On the other hand, when our understanding is vague, incomplete, or superficial, we’ll bumble through the teaching — and our students will scratch their heads.
In 2004, researchers Anthony J. and Mary Dekonty Applegate dubbed this idea the Peter Effect, based on a line in the Bible's book of Acts where Peter tells a beggar that he can’t give money because he doesn’t have any. In the paper, the Applegates argue that teachers who do not read for enjoyment themselves are unlikely to produce a recreational reading life in their students. We cannot give what we don't have. We can teach well only from that which we understand well. The Peter Effect.
In a later paper, researchers at Texas A&M and elsewhere demonstrated that the Peter Effect applies to teacher preparation, too. These researchers showed that when educators participated in a training on research-based reading instruction (called “the science of reading” in Education Week’s recent “Getting Reading Right” report and in previous reporting by Emily Hansford at APM), their students ended up performing better on the state reading assessment than both their peers and the educators who hadn’t gone through the research-based reading instruction training.

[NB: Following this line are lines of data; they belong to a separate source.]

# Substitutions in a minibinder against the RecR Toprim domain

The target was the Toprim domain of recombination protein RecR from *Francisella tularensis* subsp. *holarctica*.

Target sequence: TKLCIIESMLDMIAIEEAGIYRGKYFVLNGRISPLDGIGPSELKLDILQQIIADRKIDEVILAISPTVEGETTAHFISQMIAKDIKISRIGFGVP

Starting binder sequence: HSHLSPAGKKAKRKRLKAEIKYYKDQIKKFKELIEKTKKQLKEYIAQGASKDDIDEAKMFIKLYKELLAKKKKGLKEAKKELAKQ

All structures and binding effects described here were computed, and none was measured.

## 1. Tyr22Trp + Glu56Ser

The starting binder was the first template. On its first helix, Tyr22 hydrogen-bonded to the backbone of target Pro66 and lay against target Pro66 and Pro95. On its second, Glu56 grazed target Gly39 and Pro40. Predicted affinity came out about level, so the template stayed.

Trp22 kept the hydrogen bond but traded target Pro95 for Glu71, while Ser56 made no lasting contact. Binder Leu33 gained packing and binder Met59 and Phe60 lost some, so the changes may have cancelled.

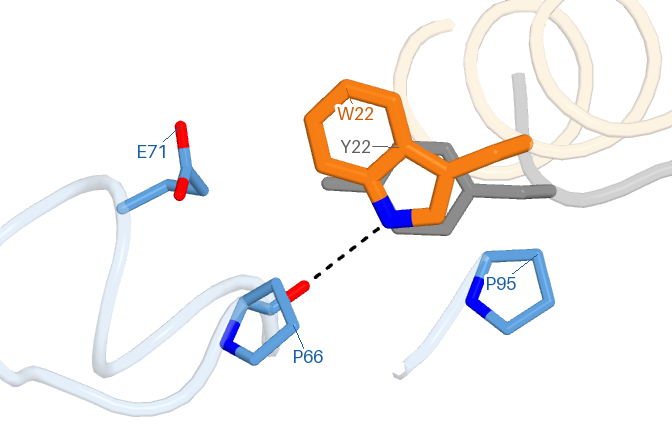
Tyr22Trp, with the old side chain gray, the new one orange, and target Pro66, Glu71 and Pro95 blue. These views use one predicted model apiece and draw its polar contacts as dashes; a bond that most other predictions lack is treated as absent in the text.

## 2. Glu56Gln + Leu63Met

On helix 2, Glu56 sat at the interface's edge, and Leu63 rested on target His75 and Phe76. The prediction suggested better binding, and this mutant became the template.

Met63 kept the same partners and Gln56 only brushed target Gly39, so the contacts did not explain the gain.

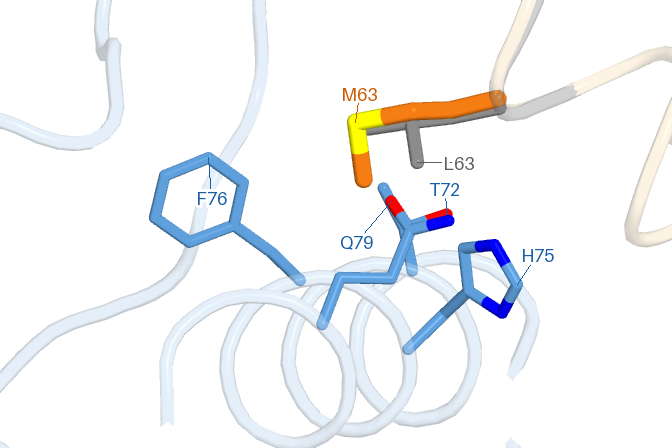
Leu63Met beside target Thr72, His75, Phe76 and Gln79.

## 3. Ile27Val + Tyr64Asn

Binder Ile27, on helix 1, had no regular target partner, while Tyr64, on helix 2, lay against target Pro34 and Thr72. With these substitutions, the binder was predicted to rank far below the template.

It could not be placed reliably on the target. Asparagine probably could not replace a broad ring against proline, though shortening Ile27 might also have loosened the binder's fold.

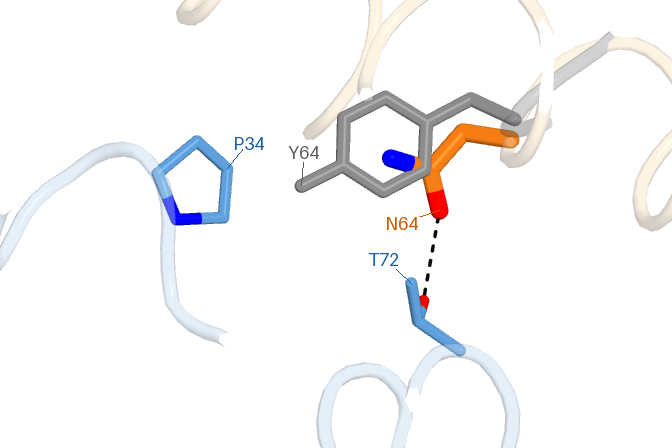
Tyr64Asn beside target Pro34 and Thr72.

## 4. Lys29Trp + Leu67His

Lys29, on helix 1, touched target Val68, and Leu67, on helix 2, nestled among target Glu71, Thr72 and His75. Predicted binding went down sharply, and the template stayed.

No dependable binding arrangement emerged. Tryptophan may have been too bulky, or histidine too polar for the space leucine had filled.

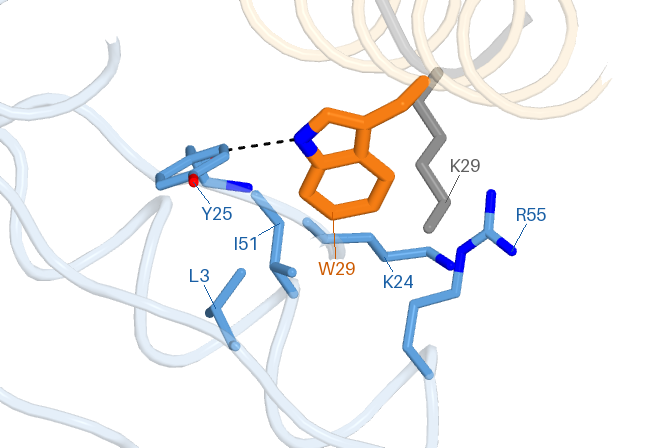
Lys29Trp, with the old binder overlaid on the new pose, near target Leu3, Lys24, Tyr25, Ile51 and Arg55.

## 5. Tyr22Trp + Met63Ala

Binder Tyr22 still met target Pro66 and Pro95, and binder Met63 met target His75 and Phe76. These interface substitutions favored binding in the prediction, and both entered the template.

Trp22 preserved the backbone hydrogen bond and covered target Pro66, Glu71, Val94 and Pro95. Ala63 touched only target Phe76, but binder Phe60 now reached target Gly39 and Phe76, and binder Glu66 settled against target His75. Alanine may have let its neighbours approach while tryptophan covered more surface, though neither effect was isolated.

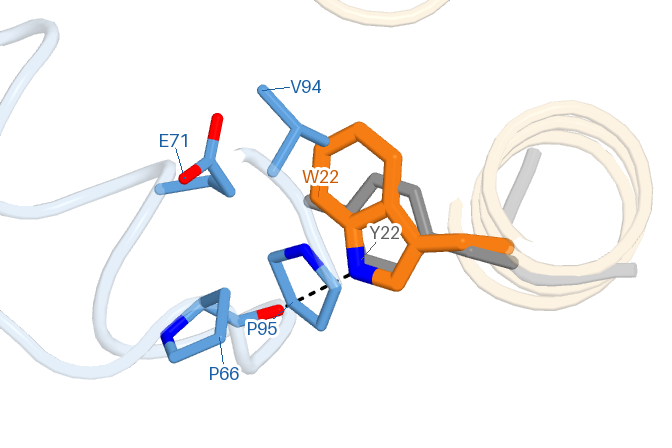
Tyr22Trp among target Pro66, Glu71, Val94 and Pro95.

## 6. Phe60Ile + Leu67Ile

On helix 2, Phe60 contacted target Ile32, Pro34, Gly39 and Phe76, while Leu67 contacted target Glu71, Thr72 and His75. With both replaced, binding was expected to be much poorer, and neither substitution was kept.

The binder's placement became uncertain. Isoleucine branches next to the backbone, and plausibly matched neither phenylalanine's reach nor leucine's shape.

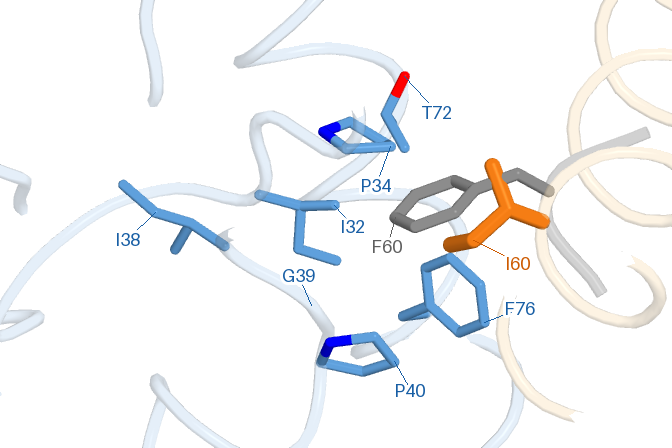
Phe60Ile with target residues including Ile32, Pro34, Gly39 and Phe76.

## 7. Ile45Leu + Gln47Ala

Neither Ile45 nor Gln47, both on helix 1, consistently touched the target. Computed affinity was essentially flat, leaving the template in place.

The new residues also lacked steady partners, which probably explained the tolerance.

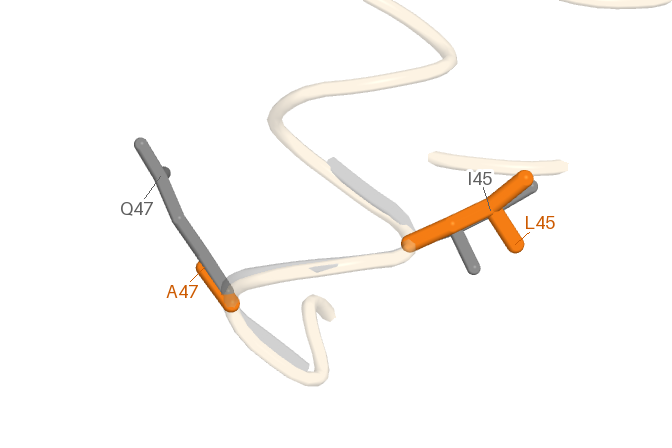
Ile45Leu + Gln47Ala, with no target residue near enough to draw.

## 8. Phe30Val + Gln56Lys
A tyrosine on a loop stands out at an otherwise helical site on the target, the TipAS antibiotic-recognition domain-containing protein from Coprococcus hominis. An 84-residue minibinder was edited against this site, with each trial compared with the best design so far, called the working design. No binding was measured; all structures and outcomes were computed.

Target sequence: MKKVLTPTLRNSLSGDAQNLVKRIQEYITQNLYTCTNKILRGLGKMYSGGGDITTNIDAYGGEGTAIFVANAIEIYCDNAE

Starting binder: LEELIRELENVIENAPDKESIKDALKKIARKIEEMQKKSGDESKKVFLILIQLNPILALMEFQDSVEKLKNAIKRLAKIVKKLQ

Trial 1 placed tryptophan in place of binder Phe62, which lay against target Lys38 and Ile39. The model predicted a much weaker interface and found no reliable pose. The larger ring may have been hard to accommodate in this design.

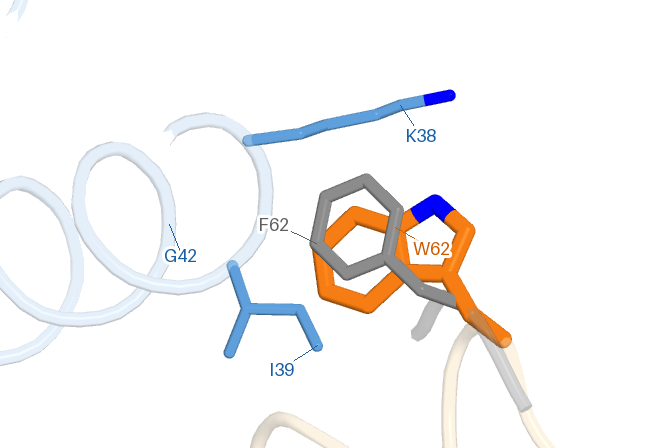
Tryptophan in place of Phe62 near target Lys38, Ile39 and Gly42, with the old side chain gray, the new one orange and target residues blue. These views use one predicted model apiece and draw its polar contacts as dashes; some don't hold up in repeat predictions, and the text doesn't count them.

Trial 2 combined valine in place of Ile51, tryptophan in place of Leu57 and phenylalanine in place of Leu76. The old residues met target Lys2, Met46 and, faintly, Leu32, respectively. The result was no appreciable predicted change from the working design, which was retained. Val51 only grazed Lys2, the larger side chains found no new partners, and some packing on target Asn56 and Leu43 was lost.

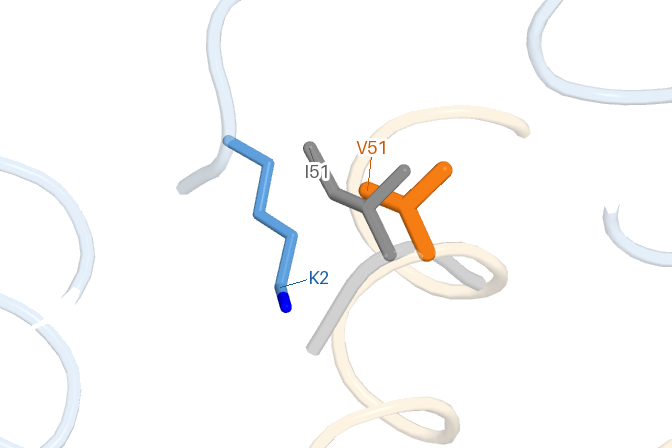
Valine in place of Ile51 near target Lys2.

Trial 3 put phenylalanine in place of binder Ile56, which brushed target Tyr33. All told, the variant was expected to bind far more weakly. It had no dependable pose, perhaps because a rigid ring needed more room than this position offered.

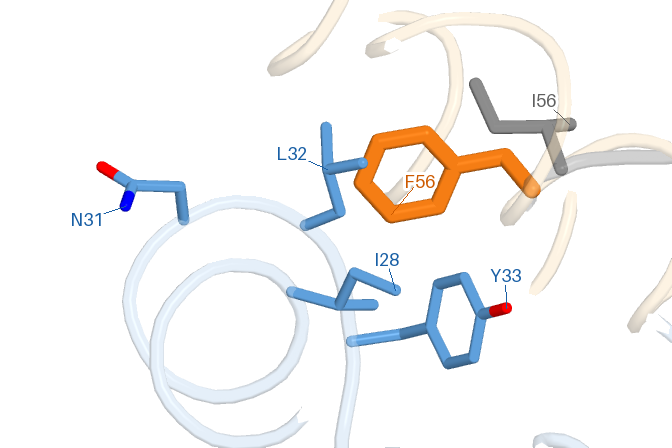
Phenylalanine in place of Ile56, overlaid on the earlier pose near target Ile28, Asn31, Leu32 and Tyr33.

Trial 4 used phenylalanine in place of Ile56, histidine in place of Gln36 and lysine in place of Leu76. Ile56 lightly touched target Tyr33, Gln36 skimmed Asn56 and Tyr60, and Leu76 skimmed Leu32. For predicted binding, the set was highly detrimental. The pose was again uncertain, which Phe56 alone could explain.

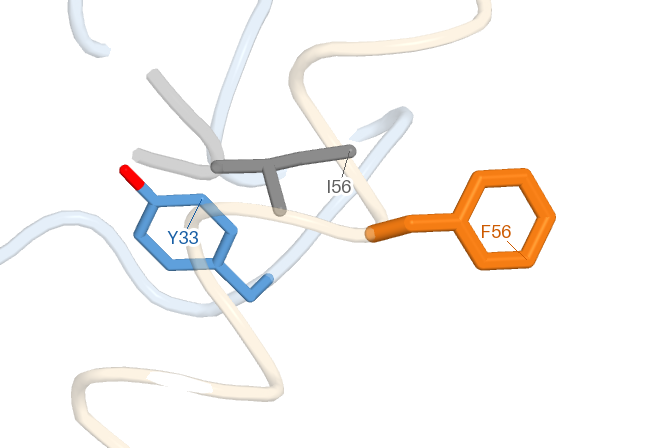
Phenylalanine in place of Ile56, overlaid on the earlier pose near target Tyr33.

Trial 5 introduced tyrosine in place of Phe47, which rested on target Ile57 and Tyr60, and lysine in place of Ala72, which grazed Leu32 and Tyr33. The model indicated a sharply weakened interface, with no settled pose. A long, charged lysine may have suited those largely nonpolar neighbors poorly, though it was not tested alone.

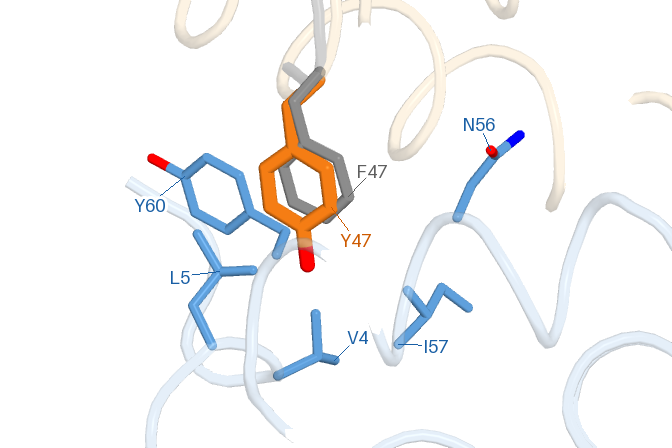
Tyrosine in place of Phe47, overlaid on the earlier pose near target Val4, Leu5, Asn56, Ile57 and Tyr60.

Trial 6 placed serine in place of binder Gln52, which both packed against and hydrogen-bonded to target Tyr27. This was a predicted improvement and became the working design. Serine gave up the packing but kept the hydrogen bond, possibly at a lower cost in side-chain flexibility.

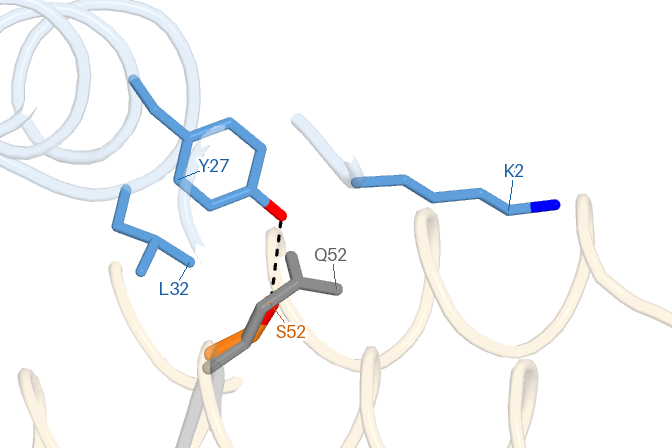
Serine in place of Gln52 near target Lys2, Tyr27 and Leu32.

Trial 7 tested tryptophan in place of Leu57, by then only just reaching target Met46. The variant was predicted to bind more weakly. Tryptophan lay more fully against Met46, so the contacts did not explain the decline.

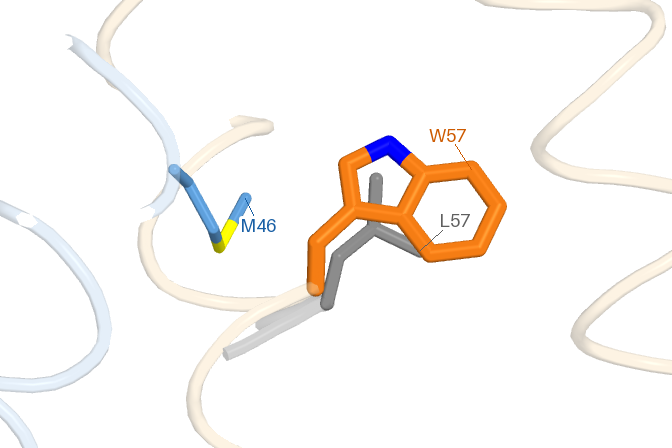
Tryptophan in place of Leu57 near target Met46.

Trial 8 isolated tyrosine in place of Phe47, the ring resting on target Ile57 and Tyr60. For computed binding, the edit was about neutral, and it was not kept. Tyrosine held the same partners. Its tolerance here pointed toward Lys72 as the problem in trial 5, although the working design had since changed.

Both papers demonstrate how important teacher understanding is. They allege that even when we teachers have great intentions and even when we put forth massive effort, we can persist in poor outcomes when our understanding is weak. That second paper's chief finding bears repeating: teacher prep educators scored worse on a reading assessment than teacher prep students who had been taught by more knowledgeable teacher prep educators.
What the Peter Effect suggests is that our professional development must focus not just on teacher skills but on teacher knowledge. For whatever reason, new teachers in the United States do not possess strong content knowledge and strong knowledge of the cognitive science of learning. And so, our professional development must focus on systematically remediating for these things.